#### [What you are asked to do]
Take the data below. Output it exactly from its first line through the line containing "The target was a nucleotidyltransferase".
Source records below:
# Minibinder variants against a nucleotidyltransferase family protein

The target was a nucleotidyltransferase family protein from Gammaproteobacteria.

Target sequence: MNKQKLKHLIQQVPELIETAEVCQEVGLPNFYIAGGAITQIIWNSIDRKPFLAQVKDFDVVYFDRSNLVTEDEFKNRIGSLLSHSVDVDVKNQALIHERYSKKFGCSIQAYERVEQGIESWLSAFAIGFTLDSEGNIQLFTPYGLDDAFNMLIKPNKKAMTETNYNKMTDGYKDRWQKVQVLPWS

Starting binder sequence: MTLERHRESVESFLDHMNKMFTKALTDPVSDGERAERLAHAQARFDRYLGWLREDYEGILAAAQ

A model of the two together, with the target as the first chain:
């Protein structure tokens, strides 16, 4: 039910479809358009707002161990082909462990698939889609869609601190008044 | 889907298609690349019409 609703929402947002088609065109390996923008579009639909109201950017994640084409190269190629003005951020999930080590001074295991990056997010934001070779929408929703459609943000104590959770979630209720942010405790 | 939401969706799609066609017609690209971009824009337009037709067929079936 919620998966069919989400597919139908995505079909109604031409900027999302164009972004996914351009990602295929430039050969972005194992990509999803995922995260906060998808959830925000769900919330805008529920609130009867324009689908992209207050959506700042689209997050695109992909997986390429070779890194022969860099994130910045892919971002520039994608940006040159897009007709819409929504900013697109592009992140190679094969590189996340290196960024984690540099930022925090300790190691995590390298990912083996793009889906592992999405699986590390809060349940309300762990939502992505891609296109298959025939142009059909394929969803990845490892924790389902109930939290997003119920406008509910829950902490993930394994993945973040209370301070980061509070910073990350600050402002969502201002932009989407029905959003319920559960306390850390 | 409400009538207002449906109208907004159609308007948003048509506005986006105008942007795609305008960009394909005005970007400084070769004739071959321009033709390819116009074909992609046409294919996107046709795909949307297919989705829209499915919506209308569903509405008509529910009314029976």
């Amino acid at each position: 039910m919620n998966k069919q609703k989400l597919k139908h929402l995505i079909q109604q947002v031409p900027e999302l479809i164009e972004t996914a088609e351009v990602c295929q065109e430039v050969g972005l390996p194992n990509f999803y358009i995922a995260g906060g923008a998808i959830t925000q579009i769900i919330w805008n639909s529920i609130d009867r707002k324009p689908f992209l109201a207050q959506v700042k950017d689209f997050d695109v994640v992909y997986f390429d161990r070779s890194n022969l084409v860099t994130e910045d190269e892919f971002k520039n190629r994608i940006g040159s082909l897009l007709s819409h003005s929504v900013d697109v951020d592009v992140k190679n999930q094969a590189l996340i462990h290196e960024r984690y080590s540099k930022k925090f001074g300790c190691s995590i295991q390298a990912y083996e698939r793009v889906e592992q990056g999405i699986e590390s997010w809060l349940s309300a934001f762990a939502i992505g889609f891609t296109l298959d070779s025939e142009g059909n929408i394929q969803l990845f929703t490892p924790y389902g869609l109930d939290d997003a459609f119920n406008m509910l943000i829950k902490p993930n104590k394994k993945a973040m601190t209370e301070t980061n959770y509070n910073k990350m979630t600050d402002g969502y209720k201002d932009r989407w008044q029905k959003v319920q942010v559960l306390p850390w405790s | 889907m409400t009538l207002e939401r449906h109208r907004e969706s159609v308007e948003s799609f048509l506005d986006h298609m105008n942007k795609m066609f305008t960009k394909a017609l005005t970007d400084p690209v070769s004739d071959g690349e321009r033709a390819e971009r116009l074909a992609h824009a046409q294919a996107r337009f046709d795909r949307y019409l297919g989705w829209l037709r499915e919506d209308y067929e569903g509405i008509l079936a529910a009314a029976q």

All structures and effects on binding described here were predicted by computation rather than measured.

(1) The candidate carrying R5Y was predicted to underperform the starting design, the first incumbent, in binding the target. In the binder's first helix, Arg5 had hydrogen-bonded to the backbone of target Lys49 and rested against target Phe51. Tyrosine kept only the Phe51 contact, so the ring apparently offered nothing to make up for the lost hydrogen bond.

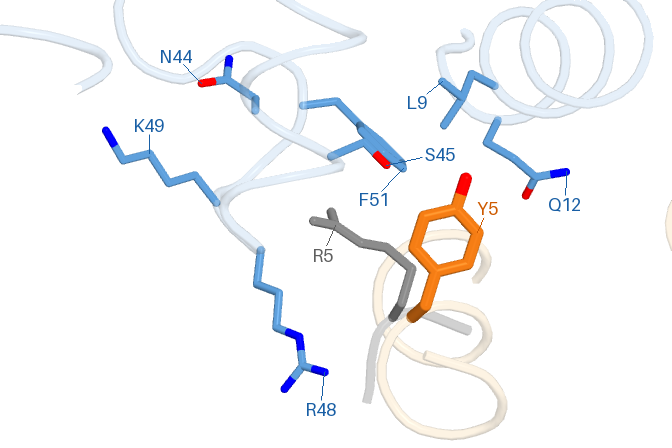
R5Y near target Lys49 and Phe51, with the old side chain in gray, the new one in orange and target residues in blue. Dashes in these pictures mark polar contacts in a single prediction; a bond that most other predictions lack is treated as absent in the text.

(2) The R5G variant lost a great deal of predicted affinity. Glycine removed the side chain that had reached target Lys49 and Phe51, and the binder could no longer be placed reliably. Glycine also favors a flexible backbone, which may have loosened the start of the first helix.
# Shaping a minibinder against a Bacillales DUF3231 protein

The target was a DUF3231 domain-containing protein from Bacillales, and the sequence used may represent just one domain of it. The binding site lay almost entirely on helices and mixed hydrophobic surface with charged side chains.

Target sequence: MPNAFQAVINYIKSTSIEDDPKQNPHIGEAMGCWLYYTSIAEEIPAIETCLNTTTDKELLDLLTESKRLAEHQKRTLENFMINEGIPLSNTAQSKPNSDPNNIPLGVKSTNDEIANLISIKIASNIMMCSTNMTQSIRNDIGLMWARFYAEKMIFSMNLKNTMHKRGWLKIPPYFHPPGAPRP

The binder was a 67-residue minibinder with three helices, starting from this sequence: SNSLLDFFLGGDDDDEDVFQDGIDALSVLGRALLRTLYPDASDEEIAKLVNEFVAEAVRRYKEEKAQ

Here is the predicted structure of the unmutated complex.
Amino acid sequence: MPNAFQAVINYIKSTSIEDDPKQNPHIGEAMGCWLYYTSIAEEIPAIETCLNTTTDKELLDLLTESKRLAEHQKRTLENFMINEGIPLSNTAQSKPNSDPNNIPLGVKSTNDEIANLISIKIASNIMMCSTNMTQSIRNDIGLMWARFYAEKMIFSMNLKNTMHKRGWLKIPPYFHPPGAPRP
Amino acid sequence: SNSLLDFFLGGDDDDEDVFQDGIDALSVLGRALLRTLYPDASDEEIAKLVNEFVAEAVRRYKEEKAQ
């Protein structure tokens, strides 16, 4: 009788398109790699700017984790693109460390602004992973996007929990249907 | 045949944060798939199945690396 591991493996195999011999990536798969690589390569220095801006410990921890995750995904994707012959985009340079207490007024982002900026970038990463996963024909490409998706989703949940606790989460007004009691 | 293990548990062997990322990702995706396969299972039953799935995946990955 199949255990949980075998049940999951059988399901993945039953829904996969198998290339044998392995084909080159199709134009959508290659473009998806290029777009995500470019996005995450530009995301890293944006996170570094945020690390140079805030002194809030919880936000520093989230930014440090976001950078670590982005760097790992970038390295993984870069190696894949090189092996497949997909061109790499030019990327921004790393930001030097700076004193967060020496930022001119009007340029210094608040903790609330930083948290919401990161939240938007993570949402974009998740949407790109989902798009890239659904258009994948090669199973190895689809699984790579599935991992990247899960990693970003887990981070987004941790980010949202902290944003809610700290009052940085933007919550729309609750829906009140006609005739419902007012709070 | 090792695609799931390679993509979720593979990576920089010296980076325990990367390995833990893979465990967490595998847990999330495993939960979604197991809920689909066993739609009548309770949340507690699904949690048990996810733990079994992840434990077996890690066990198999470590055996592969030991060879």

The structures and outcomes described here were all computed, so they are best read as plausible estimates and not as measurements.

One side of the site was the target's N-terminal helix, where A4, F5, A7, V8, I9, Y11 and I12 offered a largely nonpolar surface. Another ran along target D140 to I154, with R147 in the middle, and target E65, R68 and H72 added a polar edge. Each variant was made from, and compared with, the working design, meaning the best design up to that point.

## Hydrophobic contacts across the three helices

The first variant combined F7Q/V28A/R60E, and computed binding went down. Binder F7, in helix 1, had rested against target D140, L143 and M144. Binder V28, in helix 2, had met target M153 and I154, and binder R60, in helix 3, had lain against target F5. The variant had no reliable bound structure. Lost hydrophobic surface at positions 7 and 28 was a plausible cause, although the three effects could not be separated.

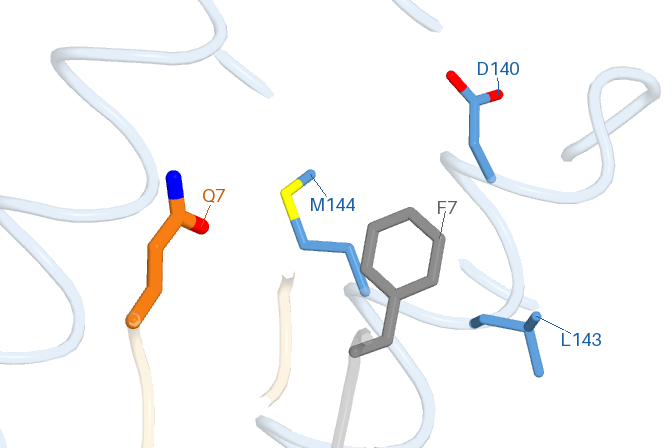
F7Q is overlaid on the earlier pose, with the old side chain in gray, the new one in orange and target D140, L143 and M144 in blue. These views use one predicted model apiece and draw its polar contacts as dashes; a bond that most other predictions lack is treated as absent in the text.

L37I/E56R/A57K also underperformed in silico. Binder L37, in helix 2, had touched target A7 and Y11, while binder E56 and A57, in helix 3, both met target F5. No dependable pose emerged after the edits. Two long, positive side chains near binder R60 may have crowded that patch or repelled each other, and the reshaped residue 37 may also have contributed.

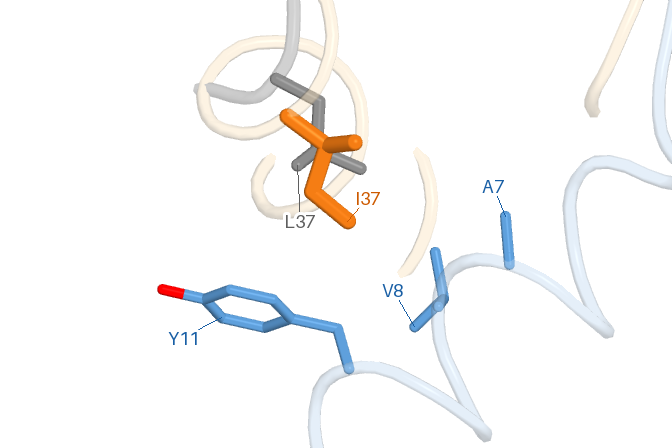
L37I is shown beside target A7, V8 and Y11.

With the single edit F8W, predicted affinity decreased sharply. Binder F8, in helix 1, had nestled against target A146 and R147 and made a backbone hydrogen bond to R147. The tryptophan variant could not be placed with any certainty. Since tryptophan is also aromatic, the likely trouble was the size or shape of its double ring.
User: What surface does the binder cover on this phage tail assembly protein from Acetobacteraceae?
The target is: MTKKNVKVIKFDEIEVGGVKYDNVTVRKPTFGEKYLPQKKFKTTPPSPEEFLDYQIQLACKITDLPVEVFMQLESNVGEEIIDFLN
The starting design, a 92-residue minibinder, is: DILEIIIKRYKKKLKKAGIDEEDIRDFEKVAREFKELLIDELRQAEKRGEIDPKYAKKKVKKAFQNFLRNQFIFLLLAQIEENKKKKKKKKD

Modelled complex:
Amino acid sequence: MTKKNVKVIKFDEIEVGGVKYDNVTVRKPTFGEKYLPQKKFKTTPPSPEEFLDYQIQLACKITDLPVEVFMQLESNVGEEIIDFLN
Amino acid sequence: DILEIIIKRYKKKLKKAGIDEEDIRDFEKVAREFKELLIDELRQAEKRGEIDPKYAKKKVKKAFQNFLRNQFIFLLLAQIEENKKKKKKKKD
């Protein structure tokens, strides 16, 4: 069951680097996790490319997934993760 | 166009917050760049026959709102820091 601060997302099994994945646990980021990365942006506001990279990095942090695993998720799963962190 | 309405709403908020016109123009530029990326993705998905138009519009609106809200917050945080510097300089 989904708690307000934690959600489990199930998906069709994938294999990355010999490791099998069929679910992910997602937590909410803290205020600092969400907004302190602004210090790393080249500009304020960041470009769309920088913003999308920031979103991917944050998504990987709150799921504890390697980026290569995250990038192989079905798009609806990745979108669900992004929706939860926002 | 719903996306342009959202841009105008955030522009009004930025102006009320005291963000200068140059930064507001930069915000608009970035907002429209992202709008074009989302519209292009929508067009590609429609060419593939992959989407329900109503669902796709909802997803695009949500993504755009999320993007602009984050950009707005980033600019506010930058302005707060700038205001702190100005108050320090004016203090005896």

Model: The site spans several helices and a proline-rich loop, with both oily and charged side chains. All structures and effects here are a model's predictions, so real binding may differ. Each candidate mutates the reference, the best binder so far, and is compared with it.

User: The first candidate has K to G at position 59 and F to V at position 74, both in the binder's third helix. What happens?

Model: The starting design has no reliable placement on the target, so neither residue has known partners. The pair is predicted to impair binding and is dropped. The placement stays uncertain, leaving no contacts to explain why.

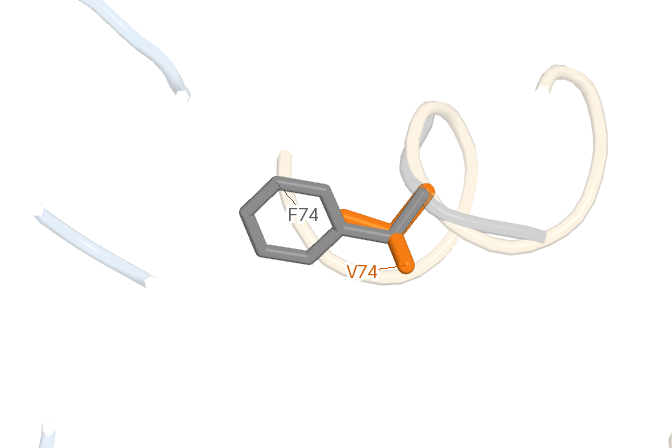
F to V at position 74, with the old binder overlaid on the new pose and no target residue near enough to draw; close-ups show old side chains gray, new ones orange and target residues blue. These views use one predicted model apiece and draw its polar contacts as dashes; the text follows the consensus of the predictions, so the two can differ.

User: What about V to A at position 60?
End of Source records.
#### [Task output]
# Minibinder variants against a nucleotidyltransferase family protein

The target was a nucleotidyltransferase family protein from Gammaproteobacteria.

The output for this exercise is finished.